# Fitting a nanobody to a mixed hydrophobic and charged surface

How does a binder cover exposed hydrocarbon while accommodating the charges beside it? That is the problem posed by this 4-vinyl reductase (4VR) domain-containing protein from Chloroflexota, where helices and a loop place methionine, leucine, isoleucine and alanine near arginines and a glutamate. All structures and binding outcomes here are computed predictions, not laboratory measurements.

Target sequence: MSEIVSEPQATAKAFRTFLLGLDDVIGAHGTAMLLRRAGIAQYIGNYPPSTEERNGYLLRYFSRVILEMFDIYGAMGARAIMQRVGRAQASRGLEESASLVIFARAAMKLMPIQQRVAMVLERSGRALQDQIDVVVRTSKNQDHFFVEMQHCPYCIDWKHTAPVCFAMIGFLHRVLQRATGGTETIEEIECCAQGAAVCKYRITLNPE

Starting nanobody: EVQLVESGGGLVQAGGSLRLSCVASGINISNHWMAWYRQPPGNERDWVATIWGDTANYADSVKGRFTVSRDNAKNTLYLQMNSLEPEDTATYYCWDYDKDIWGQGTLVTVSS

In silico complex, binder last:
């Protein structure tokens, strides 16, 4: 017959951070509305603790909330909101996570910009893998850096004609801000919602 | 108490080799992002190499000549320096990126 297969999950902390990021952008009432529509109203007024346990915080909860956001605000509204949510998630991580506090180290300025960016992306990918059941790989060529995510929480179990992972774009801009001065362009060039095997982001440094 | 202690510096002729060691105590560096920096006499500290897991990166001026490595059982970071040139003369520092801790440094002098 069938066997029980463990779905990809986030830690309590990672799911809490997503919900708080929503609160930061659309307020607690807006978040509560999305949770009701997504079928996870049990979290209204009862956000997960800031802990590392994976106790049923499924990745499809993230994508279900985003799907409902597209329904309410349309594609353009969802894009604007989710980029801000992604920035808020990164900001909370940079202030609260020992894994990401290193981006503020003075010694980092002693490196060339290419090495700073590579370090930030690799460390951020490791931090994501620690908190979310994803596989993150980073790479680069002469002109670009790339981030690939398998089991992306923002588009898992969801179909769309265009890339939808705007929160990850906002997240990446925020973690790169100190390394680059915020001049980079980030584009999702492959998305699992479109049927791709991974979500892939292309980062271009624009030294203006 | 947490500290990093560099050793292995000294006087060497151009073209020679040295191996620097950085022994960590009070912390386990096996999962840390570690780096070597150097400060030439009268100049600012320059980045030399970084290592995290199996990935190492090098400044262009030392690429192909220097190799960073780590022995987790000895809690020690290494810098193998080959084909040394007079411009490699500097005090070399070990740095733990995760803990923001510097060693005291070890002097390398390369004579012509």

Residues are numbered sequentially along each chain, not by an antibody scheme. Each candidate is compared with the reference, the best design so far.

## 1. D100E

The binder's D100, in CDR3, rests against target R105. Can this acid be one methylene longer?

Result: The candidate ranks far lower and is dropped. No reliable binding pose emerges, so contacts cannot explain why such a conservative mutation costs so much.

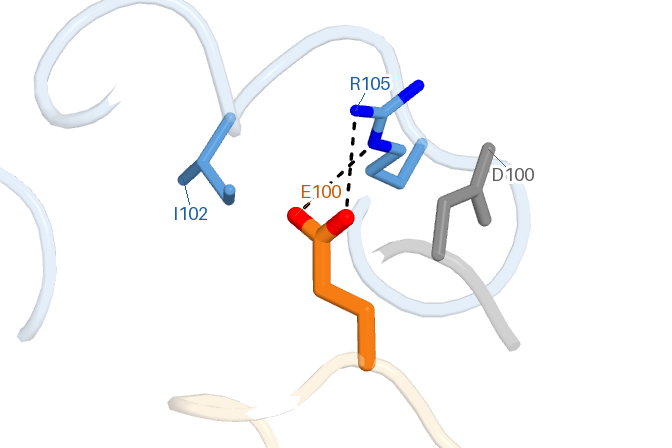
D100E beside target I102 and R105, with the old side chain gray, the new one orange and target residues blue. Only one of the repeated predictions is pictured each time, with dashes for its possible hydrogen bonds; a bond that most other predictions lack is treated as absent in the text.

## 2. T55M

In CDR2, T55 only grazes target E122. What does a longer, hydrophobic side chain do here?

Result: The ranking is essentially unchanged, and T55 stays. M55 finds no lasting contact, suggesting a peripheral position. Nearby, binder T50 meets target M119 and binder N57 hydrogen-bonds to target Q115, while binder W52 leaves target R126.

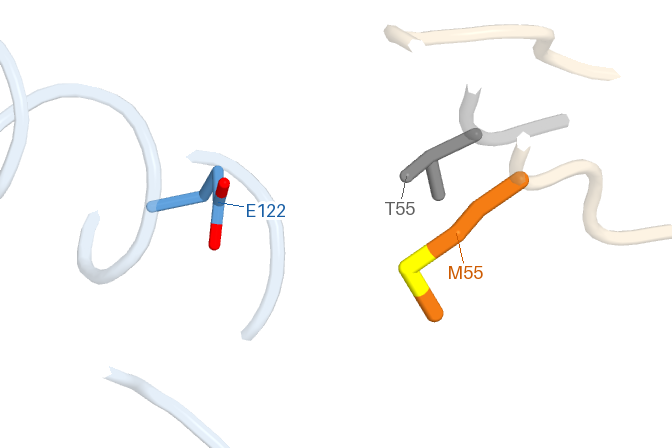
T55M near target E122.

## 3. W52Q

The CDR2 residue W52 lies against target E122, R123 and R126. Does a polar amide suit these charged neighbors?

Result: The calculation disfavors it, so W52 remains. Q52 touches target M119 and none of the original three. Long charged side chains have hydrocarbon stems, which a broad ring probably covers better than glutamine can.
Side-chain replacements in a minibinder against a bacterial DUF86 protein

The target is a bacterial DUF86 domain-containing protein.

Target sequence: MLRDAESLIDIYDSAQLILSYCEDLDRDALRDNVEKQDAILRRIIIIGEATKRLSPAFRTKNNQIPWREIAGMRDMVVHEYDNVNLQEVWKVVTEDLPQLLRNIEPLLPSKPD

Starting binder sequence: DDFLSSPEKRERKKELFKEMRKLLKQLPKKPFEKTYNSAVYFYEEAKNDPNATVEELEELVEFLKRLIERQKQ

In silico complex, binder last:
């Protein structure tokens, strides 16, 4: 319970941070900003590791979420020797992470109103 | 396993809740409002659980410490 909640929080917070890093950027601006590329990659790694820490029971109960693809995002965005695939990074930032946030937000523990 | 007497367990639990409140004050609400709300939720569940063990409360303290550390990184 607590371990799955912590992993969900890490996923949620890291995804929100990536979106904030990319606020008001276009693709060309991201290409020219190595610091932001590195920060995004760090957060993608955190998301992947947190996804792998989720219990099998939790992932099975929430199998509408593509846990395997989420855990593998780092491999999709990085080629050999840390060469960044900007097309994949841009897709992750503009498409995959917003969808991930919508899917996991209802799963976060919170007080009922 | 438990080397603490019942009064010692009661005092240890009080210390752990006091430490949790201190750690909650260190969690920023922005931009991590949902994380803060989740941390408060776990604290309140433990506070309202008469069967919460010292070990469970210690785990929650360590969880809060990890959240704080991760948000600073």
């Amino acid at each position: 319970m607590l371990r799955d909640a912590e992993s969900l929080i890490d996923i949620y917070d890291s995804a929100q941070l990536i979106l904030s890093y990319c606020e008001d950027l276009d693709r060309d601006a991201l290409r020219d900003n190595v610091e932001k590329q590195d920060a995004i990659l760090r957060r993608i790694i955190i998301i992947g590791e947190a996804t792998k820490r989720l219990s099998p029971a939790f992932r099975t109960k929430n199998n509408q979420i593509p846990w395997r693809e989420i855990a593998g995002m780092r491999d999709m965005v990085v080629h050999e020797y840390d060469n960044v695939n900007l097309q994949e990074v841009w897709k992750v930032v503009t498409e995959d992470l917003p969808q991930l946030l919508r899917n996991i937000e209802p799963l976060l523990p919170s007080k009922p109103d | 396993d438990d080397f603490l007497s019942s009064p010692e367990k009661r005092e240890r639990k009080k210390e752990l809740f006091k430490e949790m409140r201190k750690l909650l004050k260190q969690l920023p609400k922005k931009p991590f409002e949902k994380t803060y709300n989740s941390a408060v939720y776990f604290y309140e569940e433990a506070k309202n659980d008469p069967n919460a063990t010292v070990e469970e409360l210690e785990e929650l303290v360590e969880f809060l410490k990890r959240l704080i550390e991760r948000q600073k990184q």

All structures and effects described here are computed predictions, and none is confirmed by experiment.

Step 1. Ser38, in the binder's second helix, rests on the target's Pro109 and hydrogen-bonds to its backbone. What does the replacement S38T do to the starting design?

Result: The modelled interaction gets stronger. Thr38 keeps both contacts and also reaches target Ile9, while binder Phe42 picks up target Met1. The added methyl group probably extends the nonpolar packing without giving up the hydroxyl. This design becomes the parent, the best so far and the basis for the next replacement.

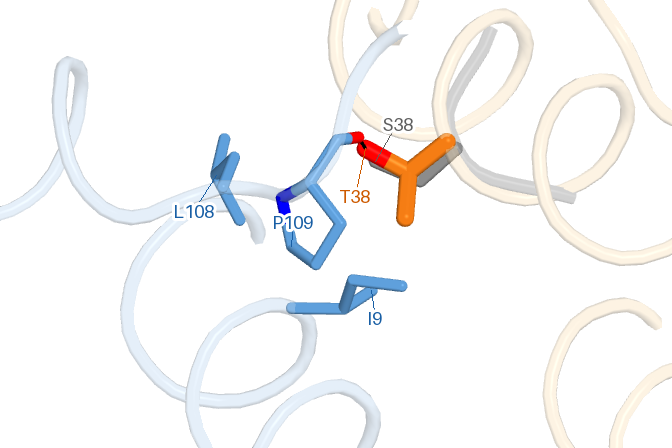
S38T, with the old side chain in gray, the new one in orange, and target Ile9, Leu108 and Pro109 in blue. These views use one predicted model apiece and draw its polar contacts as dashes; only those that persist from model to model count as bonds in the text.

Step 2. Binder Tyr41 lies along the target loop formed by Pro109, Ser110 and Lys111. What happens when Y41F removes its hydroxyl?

### [REQUIRED ACTION]
Go through the material and copy each line that contains "lies".

### [EXERCISE ANSWER]
The CDR2 residue W52 lies against target E122, R123 and R126. Does a polar amide suit these charged neighbors?
Step 2. Binder Tyr41 lies along the target loop formed by Pro109, Ser110 and Lys111. What happens when Y41F removes its hydroxyl?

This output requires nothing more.